Si en dos años la oposición llegase a recuperar el control de la presidencia, el camino quedaría despejado para la recreación de la élite del poder en el sentido en que el sociólogo C. Wright Mills le dio a ese concepto en 1956 al examinar la naturaleza del arreglo político norteamericano de la Guerra Fría: la conjunción del poder económico con el político (la burocracia), el militar de una superpotencia atómica y el cultural en un sentido amplio (medios de comunicación, iglesias, universidades). Hasta antes del 2018 el término de Mills también le quedaba a México.
En términos de la teoría clásica el gobierno oligárquico es la antítesis del aristocrático y del democrático. Aristocracia y oligarquía son gobiernos en manos de una minoría y la democracia el gobierno de la mayoría. Los clásicos no vieron mal que el gobierno lo ejercieran personajes provenientes de una élite, pero sólo si su conducta se correspondía con los estándares de la moral de la época. Desde esa perspectiva el gobierno de la oligarquía es, en esencia, la forma corrupta de la aristocracia o, para decirlo en términos muy contemporáneos, es aquel donde los gobernantes están al servicio de los intereses de una “minoría rapaz”.
En el México colonial, notablemente al final, la conducta de la autoridad del virrey para abajo estaba muy influida por los intereses de acaudalados: los mineros, los grandes comerciantes, los terratenientes y la alta jerarquía eclesiástica: era una estructura más oligárquica que aristocrática. Las reformas borbónicas del siglo XVIII combinadas con la independencia llevaron, entre otras cosas, al resquebrajamiento de ese orden novohispano.
Con la independencia vino la necesidad de intentar la complicada construcción de un nuevo régimen y eso abrió el acceso a individuos y grupos hasta entonces marginados. Tras las guerras civiles de la época vino la consolidación de la república y la conformación de un régimen republicano y laico, pero también autoritario y finalmente oligárquico. Sin embargo, con la Revolución Mexicana ese acuerdo presidido por Porfirio Díaz se hizo polvo.
A mediados del siglo XX y bajo la presidencia de Miguel Alemán (1946-1952), el sistema político postrevolucionario adquirió de nuevo rasgos claramente oligárquicos y en cuyo centro, además del propio Alemán, estaban figuras como Carlos Trouyet, Eugenio Garza Sada, Bruno Pagliali, Joel Rocha, Luis Aguilar, Emilio Azcárraga más los representantes del gran capital extranjero. Para finales del siglo ese grupo había evolucionado, renovado y adaptado a la economía neoliberal, globalizada y del tratado de libre comercio con Estados Unidos. Sin embargo su exagerada y turbia acumulación de riqueza volvió a revivir el problema de su déficit de legitimidad.
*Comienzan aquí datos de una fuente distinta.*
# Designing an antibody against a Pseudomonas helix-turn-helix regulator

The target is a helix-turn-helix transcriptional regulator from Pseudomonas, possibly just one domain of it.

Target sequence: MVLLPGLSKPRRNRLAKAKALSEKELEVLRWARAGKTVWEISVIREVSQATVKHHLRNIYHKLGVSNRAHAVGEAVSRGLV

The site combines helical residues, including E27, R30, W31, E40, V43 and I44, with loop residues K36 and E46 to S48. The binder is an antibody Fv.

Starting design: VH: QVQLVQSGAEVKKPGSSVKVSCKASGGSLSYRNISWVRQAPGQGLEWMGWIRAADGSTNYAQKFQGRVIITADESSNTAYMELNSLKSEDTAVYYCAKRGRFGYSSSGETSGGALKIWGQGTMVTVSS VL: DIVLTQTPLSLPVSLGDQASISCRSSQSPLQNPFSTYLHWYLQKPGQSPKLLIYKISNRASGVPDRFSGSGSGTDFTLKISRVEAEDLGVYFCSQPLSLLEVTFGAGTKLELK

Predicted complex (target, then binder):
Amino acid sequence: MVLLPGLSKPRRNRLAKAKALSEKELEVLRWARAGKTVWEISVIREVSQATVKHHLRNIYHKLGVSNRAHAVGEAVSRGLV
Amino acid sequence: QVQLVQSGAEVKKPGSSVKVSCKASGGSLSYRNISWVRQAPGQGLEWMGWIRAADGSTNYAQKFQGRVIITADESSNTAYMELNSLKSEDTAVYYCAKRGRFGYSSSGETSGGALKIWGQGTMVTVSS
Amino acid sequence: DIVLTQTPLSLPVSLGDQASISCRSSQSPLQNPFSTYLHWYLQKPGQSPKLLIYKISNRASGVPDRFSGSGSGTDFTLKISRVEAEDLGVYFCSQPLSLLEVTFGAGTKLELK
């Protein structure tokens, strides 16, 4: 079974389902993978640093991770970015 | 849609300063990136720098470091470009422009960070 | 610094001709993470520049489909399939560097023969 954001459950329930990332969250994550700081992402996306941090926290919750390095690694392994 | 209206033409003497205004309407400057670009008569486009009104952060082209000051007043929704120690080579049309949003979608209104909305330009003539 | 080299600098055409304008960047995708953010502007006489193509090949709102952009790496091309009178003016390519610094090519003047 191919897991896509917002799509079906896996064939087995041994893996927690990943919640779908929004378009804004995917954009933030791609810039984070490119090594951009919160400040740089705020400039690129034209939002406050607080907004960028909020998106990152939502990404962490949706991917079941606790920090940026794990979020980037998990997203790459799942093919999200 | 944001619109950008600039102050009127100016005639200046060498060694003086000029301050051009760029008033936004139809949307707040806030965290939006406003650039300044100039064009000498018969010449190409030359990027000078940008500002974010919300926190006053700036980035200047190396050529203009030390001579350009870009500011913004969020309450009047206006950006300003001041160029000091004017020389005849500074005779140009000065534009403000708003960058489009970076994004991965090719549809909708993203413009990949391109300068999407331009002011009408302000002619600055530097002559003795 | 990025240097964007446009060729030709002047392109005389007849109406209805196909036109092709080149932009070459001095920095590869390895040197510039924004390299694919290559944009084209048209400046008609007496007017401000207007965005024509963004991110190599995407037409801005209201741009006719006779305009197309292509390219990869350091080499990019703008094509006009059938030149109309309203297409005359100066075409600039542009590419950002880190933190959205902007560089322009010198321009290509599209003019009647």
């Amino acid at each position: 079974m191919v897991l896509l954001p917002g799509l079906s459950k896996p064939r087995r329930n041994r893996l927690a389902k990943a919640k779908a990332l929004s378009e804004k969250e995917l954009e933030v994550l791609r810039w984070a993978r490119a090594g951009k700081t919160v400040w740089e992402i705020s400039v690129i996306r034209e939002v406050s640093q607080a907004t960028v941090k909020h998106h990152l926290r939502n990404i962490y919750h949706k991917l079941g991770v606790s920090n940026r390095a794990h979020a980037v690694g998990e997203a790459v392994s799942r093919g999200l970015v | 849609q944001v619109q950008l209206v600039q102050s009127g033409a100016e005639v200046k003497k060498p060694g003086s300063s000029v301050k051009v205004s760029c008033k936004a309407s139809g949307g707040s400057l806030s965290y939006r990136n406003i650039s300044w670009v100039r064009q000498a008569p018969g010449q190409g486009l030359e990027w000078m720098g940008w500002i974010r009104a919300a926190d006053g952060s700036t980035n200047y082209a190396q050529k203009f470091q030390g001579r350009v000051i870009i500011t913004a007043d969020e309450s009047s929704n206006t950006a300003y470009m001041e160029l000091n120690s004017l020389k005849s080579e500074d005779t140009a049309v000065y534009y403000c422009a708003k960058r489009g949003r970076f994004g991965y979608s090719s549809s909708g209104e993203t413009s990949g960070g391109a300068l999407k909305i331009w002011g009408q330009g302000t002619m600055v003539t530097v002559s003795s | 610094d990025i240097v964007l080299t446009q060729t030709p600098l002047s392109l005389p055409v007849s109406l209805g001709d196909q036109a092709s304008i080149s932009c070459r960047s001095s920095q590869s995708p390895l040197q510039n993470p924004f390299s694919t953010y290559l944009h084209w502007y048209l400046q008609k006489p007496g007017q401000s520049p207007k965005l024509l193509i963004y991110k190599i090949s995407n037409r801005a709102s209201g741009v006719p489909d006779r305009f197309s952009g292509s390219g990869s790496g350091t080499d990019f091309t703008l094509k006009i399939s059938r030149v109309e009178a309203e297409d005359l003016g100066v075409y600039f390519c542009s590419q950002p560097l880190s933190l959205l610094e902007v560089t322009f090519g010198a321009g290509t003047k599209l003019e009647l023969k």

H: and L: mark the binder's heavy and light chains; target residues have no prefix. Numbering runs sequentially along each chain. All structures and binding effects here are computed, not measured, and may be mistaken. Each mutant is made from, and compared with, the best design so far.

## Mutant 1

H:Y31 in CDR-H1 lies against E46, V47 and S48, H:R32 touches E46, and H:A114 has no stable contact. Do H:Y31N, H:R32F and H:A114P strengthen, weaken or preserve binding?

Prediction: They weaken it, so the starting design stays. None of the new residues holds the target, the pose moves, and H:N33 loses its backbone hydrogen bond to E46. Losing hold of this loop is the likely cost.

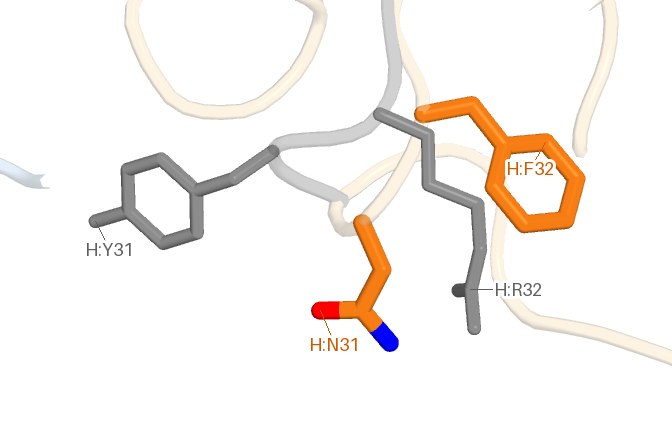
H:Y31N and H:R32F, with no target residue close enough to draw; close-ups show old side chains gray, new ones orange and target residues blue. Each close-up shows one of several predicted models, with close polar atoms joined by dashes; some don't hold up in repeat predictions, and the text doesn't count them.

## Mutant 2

Por ahora la relación entre la poderosa élite económica y el aparato de gobierno a nivel federal ya no es de subordinación de éste a los intereses de aquella. Pero en medio de tensiones evidentes, los “dueños de México” se mantienen en control de muchos de los elementos que les permitirían volver a recrear esa relación corrupta del pasado si se presenta la oportunidad. En realidad, algo parecido a la rápida recuperación del terreno pedido por los privilegiados ante una movilización de las clases populares ya tuvo lugar en el pasado: justamente cuando el cardenismo, movilizador de masas, fue sustituido por su antítesis, el alemanismo en 1946.
En suma, lo que se jugará en 2024 es si en México se va a repetir la vieja historia: pasar de “primero los pobres” a “primero los de siempre, los oligarcas”.